Hi Dear friends, Thank you so much for your constant help here. Today I would like to ask a question on linear regression analysis using limma. I have RNAseq data and expression profile is count. Whereas the phenotypic data is continuous data. I want to do linear regression to predict phenotypic futures using 20,000 genes as predictor variables. I mean let say BMI is my phenotype which I would like to predict by the list of the genes I have. Therefore, I may ask you to advise me if I can able to do that using limma? Because what I saw in the user guideline if I am not mistaken is the other way round(predicting genes by phenotype). I would be also grateful if you can able show some line of code on how to start wit it. Thanks again! AD
How many samples do you have for training the linear model, what tissue/s do they come from, is it bulk or single-cell, and how many per individual?
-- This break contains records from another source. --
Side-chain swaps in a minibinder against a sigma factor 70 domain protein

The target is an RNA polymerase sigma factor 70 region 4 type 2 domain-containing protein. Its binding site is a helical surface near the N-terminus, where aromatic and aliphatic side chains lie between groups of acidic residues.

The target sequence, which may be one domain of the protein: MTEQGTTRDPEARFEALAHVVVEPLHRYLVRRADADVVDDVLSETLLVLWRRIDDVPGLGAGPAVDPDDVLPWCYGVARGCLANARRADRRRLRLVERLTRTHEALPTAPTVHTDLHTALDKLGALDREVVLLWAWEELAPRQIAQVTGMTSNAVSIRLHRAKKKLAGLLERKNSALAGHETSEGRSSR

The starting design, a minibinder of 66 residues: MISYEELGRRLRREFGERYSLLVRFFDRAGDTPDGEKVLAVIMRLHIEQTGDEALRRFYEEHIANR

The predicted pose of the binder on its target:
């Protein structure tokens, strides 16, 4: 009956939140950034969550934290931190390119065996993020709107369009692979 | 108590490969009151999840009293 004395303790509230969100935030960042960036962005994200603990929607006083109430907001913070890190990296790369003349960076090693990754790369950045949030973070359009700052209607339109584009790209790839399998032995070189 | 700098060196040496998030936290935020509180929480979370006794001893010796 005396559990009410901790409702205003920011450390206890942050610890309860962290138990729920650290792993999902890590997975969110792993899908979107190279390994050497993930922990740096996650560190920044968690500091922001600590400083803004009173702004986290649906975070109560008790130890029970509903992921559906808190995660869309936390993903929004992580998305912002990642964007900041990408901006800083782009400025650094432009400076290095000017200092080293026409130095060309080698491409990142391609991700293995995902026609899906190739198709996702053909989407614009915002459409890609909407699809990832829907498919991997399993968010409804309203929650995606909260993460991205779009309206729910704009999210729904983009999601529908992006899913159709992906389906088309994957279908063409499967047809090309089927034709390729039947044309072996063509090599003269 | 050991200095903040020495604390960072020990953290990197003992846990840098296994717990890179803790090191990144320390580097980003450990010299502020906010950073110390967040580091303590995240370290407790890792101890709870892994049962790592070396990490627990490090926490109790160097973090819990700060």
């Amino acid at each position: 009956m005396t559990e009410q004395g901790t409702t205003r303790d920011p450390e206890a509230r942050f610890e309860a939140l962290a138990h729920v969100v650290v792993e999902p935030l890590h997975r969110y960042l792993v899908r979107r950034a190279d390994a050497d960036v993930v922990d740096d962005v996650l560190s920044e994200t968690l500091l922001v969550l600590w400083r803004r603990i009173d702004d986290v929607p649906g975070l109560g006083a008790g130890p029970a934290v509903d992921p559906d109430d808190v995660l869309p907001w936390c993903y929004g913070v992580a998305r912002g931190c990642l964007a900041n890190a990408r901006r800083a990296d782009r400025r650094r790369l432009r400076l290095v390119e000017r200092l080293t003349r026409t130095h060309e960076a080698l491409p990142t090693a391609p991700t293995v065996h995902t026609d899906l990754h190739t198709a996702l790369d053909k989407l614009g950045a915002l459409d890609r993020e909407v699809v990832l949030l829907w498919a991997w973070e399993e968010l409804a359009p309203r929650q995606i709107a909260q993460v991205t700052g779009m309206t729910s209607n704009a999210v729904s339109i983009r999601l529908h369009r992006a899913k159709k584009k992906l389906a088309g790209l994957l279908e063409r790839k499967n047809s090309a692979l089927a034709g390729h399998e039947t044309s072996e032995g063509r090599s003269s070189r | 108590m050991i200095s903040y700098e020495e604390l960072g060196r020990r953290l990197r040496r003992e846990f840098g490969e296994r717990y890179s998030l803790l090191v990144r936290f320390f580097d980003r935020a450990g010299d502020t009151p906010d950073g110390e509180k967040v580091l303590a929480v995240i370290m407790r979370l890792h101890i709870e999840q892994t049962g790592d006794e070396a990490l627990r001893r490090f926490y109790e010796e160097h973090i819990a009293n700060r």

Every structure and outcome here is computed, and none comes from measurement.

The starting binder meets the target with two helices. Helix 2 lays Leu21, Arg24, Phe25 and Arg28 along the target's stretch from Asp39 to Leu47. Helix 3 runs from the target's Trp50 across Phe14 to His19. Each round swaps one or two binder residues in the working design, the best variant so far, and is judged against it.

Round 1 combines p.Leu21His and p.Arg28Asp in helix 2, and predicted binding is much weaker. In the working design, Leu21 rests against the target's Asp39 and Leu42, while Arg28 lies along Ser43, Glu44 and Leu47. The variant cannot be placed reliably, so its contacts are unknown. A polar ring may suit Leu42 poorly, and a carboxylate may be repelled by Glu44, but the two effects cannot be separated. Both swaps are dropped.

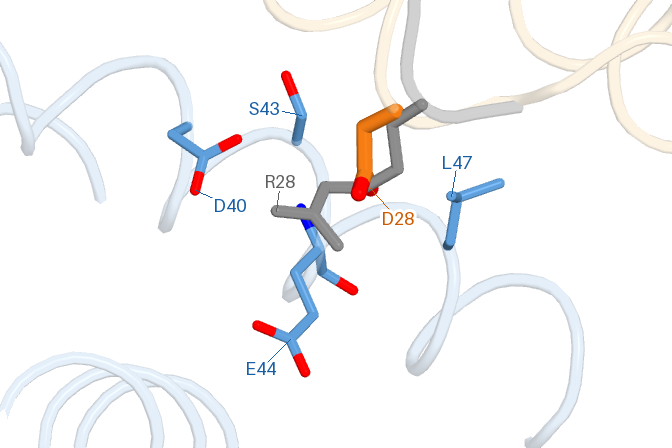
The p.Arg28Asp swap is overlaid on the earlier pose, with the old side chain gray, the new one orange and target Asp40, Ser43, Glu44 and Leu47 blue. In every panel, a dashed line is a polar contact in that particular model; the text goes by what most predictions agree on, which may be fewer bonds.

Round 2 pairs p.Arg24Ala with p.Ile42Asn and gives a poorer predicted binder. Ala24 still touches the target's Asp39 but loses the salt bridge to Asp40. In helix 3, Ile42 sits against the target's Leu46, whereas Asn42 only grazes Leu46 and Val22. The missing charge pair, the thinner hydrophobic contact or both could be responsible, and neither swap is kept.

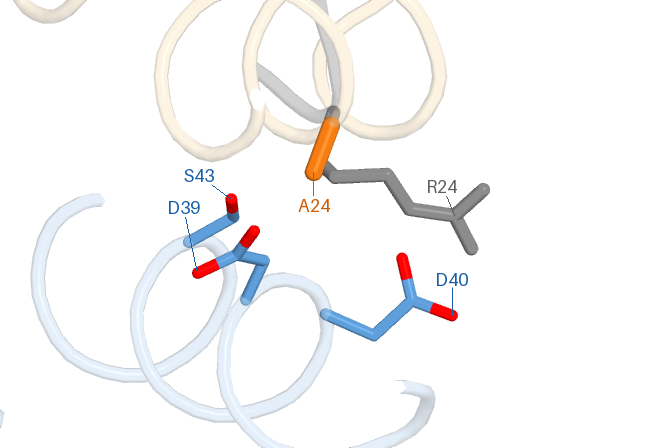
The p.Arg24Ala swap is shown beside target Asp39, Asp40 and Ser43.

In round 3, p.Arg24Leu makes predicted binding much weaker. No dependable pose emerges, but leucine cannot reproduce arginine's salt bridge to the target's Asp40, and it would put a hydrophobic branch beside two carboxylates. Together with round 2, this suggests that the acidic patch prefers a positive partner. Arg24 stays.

Thanks for your quick replay! It is bulk RNAseq and I have 50 samples. The number of individuals for group A 10, 8 for B group, 12 for group C and 10 for group D.
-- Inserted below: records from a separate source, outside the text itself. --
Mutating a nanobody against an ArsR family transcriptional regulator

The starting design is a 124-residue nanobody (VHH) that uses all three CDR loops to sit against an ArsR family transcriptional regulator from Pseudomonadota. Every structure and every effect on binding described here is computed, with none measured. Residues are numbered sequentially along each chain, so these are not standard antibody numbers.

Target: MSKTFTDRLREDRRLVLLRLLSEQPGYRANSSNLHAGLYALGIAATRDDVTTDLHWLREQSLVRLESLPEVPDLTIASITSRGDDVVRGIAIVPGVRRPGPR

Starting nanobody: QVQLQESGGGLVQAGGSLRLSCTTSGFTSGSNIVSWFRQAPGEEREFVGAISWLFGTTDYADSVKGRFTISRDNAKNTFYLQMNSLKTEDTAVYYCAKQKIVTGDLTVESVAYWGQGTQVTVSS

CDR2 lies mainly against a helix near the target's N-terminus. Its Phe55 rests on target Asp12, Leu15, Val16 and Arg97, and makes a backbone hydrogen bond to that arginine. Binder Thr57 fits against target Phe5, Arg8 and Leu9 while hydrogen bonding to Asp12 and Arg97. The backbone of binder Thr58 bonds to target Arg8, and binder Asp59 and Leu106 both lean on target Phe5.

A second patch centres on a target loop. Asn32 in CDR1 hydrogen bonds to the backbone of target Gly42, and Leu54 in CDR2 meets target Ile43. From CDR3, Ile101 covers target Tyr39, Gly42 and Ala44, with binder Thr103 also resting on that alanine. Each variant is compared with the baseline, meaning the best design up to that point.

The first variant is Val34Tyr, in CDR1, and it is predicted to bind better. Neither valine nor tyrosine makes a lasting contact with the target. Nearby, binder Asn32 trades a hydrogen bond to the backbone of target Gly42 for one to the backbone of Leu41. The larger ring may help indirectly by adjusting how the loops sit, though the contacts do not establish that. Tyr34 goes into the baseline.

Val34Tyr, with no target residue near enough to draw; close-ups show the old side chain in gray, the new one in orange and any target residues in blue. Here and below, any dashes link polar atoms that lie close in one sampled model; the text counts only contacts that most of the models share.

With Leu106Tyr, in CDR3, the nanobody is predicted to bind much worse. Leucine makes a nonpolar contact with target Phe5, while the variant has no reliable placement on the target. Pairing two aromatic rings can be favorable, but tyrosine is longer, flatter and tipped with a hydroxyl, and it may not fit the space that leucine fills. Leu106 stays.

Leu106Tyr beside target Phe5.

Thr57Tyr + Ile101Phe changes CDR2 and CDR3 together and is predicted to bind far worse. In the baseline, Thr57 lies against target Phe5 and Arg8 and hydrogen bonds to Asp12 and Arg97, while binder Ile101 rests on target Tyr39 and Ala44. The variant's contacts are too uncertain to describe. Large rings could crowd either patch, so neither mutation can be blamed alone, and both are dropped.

And what are those groups A--D?
@user_without_id,
Hi, I think I wasn't put my question clearly for you to understand it well. I have four sample groups(A, B, C, D) and each sample groups has biological replicates. Sample Group A has 10 biological replicate, B= 8, C= 12, D= 10. Now I want to model a liner regression
lm(BMI~gene_i + covariates(age))
. So do you thing you could show me how to begin?Best,
Amare
Was your idea 1) to try 20'000 models one for each gene, or 2) dump all the expression of all 20'000 genes into one model? In case of 2), you have very few samples, cf. e.g. this tutorial.